A driver and passenger got in their van, buckled up, and put the keys into the ignition. The driver flipped on the headlights and was getting ready to pull out of the parking spot when suddenly a figure jumped out of the darkness and landed on their window screaming. As the silhouette pulled back, the driver, still wide-eyed and jumpy because of what had just happened, slowly started his pre-driving routine again. But unbeknownst to the driver, the young boy who had done this was not only more afraid and ashamed than the driver but had a longer journey ahead as well.


Before this moment, I hated to be embarrassed. Every little thing I did, my mind told me the laughter people threw at me was an insult. However, when I was walking home with my dad and brother one night, I was told my mother was going to pick us up. So seeing a van exactly the same color and model as my mother’s, I decided to scare her. Walking slowly up to the driver door, I suddenly jumped up and yelled nonsense at the window, before noticing that the person I was looking at was not my mother. Quickly backing up, I was enveloped into the waves of laughter created by my family.


But something this time had changed, I was not angry or mad at the fact that I was being laughed at, but instead enjoyed and took part in the humiliation of myself.
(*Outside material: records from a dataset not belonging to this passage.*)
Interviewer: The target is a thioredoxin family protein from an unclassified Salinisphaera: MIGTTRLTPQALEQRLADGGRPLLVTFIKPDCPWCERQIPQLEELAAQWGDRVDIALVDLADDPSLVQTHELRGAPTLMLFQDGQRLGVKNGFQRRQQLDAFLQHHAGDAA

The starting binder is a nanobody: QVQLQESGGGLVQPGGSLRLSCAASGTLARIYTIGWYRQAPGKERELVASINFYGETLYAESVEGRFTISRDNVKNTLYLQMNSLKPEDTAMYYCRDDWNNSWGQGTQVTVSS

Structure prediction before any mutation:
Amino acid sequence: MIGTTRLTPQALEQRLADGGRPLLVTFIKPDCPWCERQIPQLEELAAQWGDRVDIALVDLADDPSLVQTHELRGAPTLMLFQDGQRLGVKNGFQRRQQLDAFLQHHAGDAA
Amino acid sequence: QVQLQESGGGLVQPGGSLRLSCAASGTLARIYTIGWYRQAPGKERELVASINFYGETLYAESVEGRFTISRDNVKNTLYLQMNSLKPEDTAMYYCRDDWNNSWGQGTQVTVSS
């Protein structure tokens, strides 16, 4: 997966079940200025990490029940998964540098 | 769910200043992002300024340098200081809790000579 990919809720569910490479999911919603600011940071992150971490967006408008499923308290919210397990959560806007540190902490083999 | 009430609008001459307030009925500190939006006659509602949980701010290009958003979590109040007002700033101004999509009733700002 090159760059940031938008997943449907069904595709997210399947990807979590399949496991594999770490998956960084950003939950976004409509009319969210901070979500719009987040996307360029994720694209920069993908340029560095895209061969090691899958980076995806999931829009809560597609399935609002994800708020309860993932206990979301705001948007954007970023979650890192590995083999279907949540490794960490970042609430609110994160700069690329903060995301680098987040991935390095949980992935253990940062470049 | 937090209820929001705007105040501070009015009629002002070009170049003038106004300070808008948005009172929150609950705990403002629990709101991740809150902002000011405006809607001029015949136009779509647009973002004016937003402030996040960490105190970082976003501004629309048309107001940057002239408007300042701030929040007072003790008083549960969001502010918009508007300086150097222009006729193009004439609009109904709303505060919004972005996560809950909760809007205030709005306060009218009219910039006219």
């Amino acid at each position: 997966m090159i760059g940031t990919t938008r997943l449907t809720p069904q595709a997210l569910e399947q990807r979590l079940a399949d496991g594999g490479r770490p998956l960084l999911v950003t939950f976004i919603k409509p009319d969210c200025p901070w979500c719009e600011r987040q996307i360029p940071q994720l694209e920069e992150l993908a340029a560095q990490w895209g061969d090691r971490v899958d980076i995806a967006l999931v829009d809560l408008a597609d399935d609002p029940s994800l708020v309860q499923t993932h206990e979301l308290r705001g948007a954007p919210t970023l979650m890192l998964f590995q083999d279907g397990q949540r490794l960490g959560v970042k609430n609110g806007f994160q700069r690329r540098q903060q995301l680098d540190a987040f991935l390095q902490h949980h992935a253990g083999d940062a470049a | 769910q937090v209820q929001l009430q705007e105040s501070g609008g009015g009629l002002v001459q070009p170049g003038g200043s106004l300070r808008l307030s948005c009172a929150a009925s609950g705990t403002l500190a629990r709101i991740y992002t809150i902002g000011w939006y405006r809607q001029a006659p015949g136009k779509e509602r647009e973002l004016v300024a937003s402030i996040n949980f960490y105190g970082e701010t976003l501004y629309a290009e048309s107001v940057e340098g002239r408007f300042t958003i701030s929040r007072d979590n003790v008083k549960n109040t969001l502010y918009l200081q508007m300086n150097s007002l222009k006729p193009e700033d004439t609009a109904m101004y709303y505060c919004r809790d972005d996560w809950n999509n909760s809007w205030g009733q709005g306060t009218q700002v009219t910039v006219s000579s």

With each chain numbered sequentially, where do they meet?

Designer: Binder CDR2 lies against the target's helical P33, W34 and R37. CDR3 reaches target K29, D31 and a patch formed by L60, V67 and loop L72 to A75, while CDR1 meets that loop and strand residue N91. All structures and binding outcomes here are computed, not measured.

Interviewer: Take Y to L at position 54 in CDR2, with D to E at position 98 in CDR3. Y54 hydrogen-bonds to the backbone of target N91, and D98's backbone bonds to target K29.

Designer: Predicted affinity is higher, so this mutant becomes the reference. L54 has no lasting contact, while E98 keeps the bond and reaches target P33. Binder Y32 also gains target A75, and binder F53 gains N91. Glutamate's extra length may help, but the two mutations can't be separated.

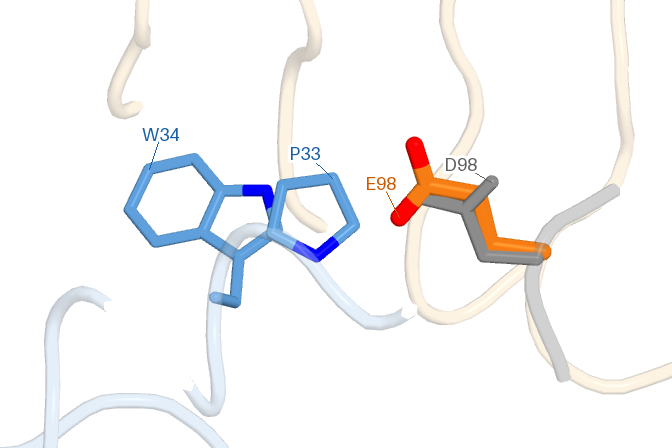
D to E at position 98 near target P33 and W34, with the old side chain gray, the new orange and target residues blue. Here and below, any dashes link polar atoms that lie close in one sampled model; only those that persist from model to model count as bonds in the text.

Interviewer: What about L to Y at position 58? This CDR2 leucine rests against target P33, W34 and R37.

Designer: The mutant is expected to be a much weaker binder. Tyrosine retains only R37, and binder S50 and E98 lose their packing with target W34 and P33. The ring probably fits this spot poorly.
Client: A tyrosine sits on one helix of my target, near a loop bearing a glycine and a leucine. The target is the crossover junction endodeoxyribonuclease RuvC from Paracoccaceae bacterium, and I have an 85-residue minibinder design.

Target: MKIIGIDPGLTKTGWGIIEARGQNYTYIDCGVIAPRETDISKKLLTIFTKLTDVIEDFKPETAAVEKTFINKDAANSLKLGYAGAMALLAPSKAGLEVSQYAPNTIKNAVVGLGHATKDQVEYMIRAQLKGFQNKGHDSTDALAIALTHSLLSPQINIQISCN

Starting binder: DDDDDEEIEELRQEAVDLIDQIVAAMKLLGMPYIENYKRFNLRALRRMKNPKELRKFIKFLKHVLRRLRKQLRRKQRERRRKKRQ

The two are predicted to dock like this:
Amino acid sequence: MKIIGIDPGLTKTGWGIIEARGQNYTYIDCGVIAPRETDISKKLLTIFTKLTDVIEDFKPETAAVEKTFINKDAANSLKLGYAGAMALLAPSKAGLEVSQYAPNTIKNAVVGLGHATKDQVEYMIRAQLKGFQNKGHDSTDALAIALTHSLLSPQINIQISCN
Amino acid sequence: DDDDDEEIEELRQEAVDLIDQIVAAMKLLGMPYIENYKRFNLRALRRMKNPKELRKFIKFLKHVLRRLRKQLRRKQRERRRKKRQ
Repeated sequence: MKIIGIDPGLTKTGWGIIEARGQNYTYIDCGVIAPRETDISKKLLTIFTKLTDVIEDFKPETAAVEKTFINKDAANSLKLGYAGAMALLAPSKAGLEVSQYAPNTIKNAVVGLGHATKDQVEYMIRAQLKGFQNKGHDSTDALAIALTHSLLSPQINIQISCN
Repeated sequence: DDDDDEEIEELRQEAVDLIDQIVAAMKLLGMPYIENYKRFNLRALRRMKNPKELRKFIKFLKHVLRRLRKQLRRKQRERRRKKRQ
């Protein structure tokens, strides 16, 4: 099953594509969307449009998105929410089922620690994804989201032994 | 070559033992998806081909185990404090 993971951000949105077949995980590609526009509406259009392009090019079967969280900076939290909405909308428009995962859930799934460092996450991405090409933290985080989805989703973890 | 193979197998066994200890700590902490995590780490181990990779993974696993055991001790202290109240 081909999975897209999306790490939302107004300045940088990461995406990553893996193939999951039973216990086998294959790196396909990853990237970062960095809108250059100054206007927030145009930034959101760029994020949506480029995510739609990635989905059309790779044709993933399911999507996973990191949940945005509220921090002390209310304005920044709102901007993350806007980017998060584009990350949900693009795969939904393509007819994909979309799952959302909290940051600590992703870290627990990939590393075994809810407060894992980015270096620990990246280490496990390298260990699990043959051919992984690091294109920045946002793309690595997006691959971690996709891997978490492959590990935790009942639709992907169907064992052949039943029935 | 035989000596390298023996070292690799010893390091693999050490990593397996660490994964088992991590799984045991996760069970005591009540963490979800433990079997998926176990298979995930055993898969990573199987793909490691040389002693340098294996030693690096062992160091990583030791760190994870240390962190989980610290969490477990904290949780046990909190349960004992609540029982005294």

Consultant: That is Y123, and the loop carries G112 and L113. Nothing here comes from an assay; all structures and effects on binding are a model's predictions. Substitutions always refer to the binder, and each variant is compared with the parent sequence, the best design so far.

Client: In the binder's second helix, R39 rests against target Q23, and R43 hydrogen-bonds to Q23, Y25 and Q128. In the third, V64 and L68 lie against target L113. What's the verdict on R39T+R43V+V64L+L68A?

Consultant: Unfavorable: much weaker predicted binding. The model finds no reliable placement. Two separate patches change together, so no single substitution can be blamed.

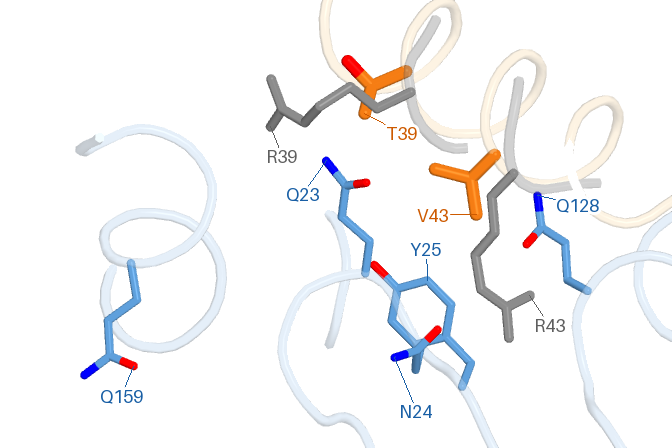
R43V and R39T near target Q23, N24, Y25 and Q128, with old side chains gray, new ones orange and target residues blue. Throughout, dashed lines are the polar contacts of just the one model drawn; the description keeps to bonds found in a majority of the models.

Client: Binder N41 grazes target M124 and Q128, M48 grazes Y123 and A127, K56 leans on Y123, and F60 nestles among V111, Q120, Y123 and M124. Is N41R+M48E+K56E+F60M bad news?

Somehow this large mistake differs from the other smaller occurrences of the past; however, there still was a limit to my tolerance of the laughter I faced. By the time we were home from the van incident, the feeling that people were laughing at me returned. I was back to where I had started but it was slightly less intense. And then came the second van.


Waiting after school for our van to come, I and other Math League members had nothing to do, so naturally, they started to play on their phones. But I was paying attention, looking, scanning, and searching the horizon to see if the van had arrived. Then I saw it, a grey vehicle pulling into the school parking lot. Gathering my peers, we all walked out and raced to see who would get to sit in the back seat. It was not me who got in first, nor was it me who was told “This is not your van” by the woman driving this imposter of a van. As the swarm of us Math League kids walked away the laughter followed.


Unprotected by family, the witnesses of the last time, I was ridiculed constantly for the rest of the day. The mention of cars, vans, or vehicles, everyone would instantly start laughing. This time, however, something else was different, I laughed at every joke and none of it bothered me. I now understand these mistakes occur and to survive I must just laugh it off. Now every small thing I do and mistake I make, I will chuckle, laugh, and even giggle all of it off. But with everything I have learned, I know, one day a third van will show, so do be careful when a kid’s van identity issue is exposed.